ABOUT THIS EXERCISE
Retype each line exactly as it stands, beginning at the first line of the material and finishing with the line that contains "Structure prediction before".

DATA
───
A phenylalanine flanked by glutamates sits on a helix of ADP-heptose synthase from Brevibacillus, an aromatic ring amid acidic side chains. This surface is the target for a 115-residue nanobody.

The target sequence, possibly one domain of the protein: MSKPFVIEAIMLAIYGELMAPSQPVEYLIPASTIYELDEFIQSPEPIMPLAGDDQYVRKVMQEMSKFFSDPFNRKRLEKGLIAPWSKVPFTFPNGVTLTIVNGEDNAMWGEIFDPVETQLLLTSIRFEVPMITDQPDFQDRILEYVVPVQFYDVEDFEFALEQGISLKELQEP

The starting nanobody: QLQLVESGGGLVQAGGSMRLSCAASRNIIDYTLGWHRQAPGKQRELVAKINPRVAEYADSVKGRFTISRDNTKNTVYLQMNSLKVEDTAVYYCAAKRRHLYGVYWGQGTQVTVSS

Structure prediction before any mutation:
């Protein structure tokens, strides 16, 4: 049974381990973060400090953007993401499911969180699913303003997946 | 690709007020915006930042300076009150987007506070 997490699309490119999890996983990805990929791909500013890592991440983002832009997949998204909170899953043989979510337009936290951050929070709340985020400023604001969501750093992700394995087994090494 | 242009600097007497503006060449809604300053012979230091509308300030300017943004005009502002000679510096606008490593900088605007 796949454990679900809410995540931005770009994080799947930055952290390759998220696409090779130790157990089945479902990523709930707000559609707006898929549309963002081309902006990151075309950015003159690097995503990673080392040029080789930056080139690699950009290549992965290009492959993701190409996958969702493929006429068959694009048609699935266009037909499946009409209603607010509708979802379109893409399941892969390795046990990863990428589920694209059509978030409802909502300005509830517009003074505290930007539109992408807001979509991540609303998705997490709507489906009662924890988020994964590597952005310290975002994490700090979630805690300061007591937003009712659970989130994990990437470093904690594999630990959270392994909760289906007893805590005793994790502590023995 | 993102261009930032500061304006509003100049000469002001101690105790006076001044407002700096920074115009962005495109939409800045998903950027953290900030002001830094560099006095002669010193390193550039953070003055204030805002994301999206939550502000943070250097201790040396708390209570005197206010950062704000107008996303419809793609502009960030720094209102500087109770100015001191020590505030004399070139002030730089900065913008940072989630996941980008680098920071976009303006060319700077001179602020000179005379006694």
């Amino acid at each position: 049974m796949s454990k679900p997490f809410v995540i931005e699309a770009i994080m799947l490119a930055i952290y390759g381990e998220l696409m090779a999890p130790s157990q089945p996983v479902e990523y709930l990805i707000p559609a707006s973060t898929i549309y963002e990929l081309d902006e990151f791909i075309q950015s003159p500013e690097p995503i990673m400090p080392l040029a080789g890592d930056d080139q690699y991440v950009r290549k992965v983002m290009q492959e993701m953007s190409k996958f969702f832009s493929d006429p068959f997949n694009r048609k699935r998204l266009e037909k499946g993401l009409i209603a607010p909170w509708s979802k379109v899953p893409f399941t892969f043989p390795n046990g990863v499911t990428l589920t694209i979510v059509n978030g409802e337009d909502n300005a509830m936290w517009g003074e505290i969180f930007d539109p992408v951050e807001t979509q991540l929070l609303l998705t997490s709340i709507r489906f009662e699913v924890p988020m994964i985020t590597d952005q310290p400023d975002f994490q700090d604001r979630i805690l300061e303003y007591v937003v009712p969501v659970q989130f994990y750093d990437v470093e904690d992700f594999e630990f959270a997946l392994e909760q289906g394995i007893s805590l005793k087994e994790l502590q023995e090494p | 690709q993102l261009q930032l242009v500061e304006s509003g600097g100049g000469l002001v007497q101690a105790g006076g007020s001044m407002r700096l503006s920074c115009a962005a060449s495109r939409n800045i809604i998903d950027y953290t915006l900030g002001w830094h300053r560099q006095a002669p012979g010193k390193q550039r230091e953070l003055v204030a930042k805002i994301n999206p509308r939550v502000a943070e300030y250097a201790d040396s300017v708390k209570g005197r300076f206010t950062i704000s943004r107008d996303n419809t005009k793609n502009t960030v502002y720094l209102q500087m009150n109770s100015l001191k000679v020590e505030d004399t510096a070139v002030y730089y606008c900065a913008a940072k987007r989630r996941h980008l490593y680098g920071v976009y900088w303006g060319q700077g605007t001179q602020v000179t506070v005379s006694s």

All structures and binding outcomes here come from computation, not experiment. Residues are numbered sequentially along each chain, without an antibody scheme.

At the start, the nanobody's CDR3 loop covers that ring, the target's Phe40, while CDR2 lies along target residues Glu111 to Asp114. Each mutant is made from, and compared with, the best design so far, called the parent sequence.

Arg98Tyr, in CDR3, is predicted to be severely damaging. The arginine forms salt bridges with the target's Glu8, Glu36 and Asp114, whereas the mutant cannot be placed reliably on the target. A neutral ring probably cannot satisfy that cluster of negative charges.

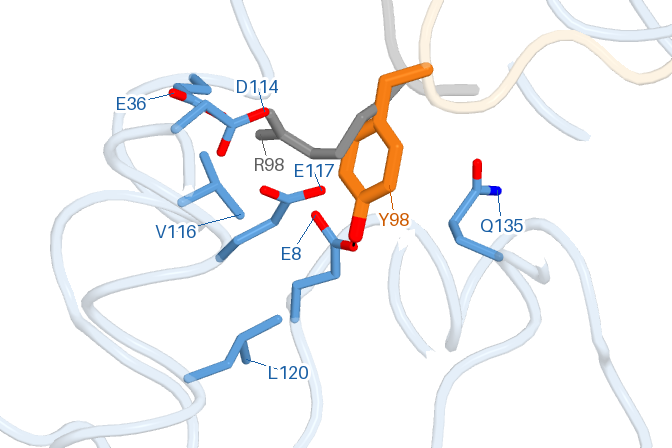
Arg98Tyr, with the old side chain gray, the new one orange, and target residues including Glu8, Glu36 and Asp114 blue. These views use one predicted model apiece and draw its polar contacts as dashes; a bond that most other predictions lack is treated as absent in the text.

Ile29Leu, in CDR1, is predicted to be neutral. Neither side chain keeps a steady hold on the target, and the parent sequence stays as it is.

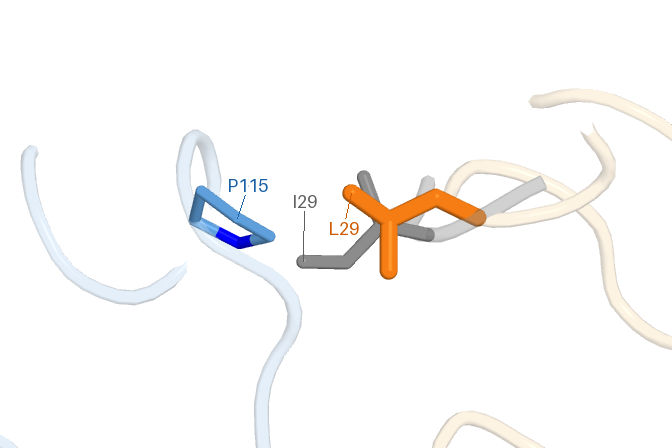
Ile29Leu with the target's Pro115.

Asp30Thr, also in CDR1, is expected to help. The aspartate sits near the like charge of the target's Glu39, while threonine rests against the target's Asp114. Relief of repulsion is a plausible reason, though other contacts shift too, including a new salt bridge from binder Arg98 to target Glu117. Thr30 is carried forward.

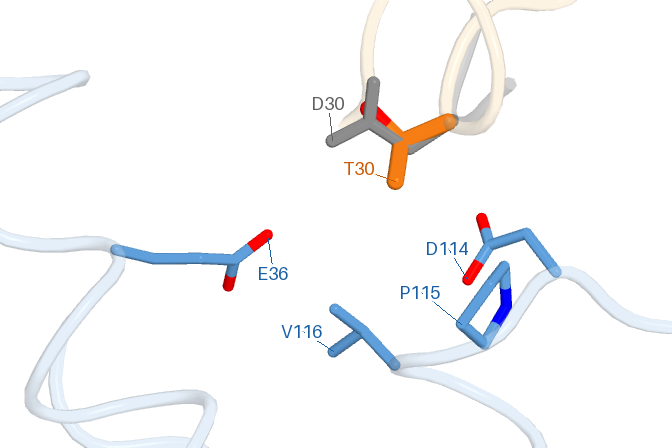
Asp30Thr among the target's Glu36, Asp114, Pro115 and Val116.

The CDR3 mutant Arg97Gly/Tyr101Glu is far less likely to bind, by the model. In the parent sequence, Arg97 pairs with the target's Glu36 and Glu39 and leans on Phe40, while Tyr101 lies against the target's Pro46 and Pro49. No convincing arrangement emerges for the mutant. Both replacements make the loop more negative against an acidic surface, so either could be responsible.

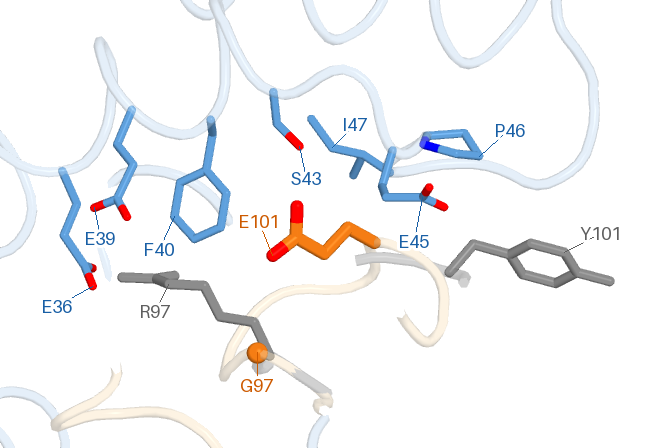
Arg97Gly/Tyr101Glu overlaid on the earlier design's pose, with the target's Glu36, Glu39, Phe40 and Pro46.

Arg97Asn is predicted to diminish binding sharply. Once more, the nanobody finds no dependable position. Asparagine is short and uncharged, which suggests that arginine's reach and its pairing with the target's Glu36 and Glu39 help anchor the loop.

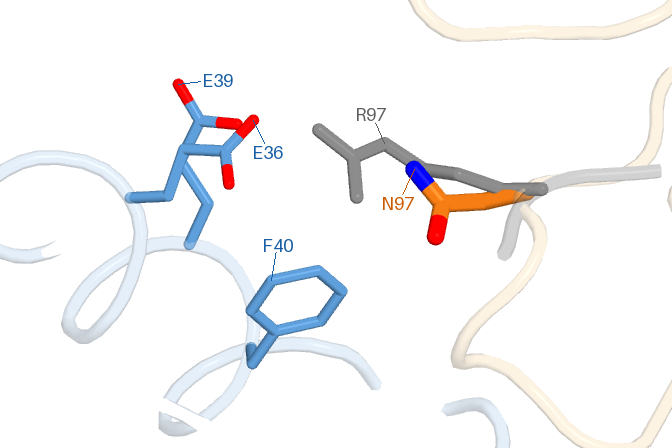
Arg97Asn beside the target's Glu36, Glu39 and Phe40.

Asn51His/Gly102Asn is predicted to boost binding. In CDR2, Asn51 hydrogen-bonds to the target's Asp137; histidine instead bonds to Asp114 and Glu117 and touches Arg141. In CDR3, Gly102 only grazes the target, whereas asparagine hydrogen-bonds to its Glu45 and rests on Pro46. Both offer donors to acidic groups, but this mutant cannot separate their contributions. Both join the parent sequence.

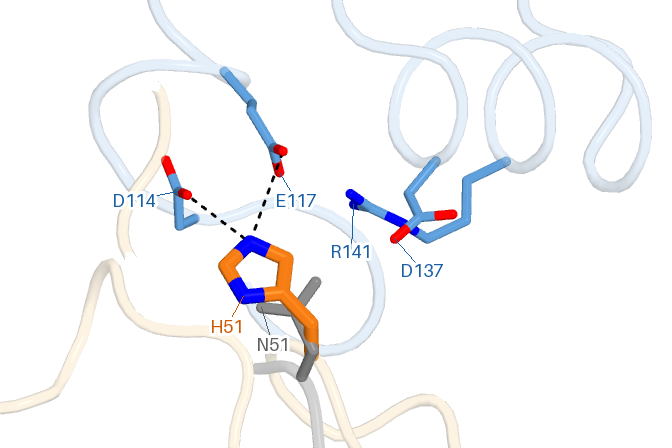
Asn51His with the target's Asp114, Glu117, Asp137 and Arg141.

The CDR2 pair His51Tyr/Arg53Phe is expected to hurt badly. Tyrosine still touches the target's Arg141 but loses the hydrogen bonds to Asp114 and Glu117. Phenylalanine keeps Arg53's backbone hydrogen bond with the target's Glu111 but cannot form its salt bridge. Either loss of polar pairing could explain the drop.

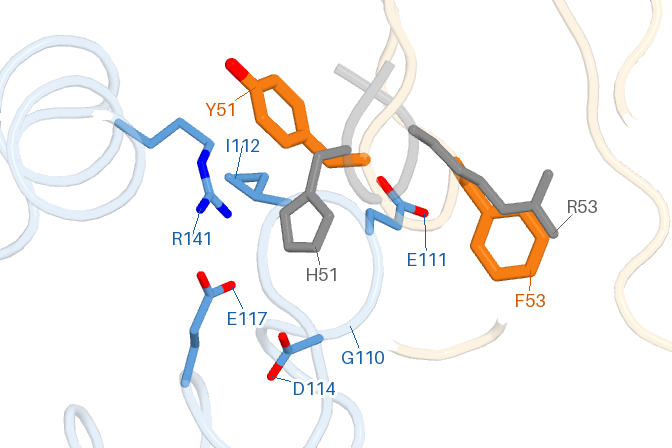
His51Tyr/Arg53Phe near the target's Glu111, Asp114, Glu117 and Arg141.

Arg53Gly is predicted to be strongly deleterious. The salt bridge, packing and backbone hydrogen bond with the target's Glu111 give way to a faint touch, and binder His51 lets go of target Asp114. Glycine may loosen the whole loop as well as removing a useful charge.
───
FINISHED TASK
A phenylalanine flanked by glutamates sits on a helix of ADP-heptose synthase from Brevibacillus, an aromatic ring amid acidic side chains. This surface is the target for a 115-residue nanobody.

The target sequence, possibly one domain of the protein: MSKPFVIEAIMLAIYGELMAPSQPVEYLIPASTIYELDEFIQSPEPIMPLAGDDQYVRKVMQEMSKFFSDPFNRKRLEKGLIAPWSKVPFTFPNGVTLTIVNGEDNAMWGEIFDPVETQLLLTSIRFEVPMITDQPDFQDRILEYVVPVQFYDVEDFEFALEQGISLKELQEP

The starting nanobody: QLQLVESGGGLVQAGGSMRLSCAASRNIIDYTLGWHRQAPGKQRELVAKINPRVAEYADSVKGRFTISRDNTKNTVYLQMNSLKVEDTAVYYCAAKRRHLYGVYWGQGTQVTVSS

Structure prediction before any mutation:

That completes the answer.